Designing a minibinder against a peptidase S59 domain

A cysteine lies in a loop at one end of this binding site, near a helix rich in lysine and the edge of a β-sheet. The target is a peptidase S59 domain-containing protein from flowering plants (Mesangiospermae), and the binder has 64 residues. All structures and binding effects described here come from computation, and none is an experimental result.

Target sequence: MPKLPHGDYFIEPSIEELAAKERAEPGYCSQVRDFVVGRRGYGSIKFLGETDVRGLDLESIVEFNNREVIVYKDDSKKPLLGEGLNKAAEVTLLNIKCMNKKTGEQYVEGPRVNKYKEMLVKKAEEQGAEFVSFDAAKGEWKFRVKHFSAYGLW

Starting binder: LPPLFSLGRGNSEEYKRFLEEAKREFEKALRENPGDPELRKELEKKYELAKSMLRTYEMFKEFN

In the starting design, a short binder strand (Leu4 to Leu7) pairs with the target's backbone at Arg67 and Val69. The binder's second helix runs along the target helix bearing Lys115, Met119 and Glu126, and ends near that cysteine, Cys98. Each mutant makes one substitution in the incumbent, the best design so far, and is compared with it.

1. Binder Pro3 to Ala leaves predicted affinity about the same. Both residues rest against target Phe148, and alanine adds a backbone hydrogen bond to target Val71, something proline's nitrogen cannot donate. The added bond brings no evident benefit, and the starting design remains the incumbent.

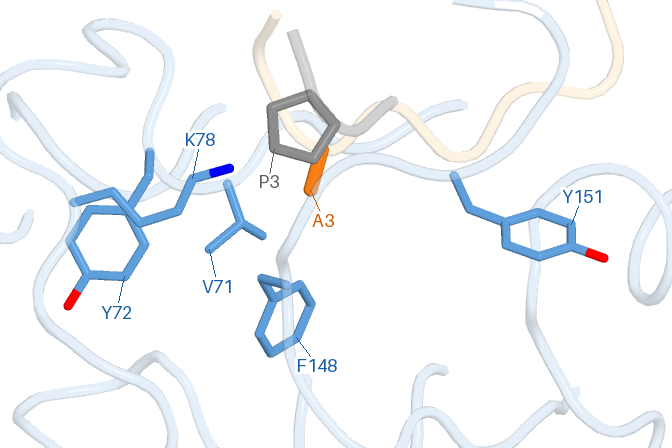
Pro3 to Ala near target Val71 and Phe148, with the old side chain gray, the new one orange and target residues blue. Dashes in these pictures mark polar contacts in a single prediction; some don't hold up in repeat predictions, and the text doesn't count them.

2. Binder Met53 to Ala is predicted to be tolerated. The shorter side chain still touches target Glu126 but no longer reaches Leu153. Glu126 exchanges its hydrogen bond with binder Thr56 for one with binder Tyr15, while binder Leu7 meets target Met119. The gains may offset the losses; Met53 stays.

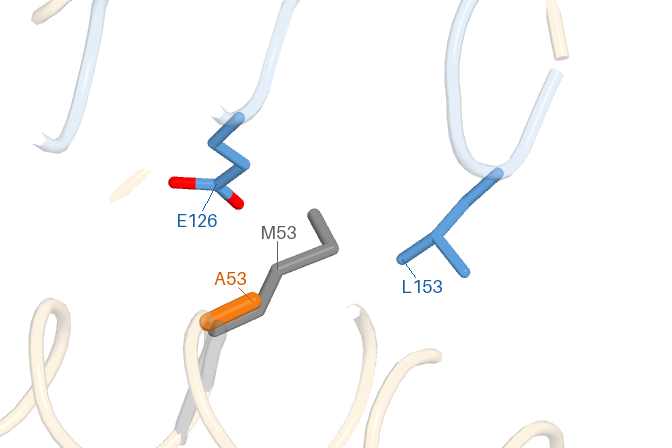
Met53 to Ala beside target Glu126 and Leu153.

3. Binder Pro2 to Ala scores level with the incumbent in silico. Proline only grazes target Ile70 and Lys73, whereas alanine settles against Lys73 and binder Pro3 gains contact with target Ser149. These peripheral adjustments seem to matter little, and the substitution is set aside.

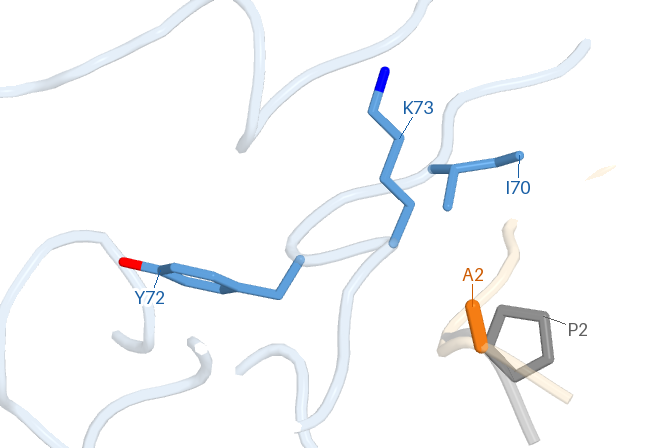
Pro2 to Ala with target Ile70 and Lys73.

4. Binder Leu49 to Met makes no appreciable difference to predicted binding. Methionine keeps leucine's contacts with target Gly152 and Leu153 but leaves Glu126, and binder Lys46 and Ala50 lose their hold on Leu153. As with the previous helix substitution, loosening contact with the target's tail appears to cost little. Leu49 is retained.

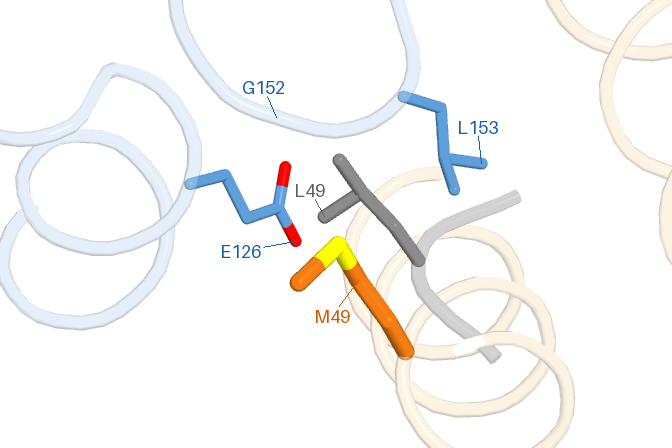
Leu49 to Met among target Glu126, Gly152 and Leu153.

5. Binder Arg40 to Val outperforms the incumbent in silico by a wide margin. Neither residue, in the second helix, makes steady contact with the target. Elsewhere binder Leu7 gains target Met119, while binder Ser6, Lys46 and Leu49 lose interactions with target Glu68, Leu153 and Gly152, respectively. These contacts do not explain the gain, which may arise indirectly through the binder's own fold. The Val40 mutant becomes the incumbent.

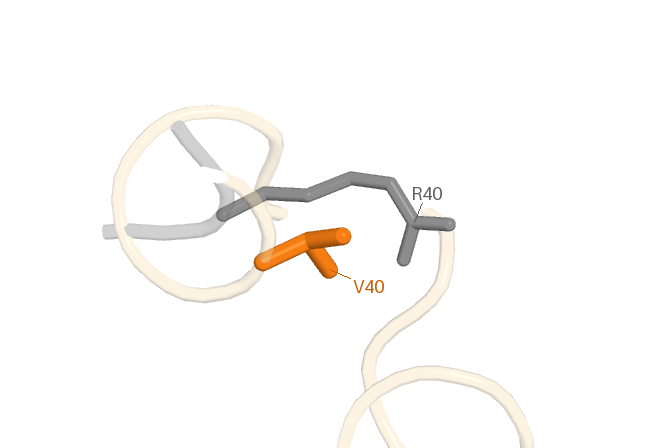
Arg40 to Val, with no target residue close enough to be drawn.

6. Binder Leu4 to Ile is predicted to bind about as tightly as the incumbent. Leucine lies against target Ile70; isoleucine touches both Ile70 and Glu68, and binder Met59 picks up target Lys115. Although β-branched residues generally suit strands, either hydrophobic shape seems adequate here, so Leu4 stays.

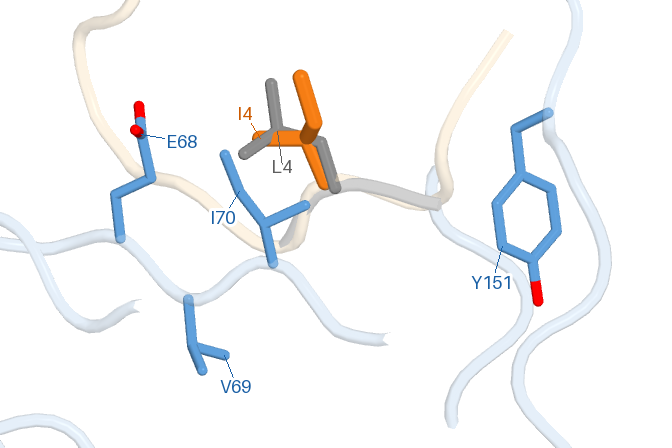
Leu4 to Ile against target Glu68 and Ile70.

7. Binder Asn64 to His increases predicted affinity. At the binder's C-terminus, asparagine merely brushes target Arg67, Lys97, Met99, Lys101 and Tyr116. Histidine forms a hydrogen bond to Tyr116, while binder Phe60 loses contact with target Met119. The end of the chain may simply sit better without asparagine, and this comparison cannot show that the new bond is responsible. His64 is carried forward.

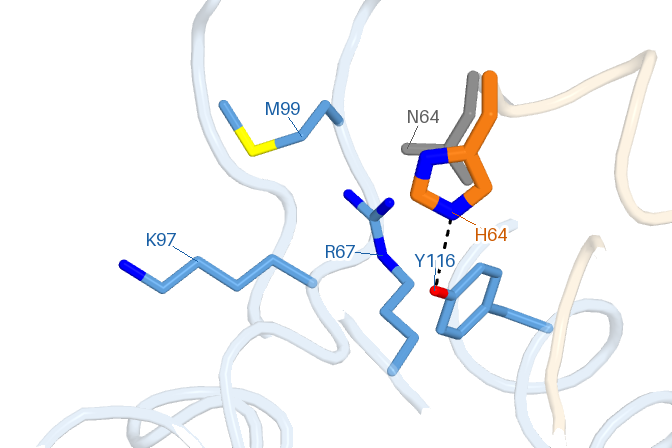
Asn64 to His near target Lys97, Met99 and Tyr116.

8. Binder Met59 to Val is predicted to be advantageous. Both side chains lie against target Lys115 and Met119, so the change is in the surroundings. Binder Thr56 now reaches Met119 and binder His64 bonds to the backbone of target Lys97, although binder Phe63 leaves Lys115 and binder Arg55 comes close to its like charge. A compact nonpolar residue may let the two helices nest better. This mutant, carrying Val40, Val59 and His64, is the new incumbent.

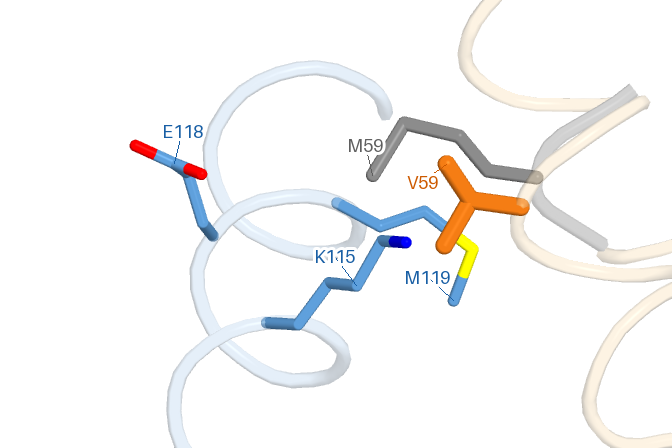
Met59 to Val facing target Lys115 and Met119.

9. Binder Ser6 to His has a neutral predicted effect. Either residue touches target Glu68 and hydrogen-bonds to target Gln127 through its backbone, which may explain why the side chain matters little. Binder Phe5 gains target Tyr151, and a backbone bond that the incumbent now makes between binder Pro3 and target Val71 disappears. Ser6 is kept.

TASK TO COMPLETE: In the records above, find the line with "7. Binder Asn64" and the line with "Asn64 to His near", then restate word for word only those two lines and all lines between, omitting pictures.

OUTPUT OF THE EXERCISE:
7. Binder Asn64 to His increases predicted affinity. At the binder's C-terminus, asparagine merely brushes target Arg67, Lys97, Met99, Lys101 and Tyr116. Histidine forms a hydrogen bond to Tyr116, while binder Phe60 loses contact with target Met119. The end of the chain may simply sit better without asparagine, and this comparison cannot show that the new bond is responsible. His64 is carried forward.

Asn64 to His near target Lys97, Met99 and Tyr116.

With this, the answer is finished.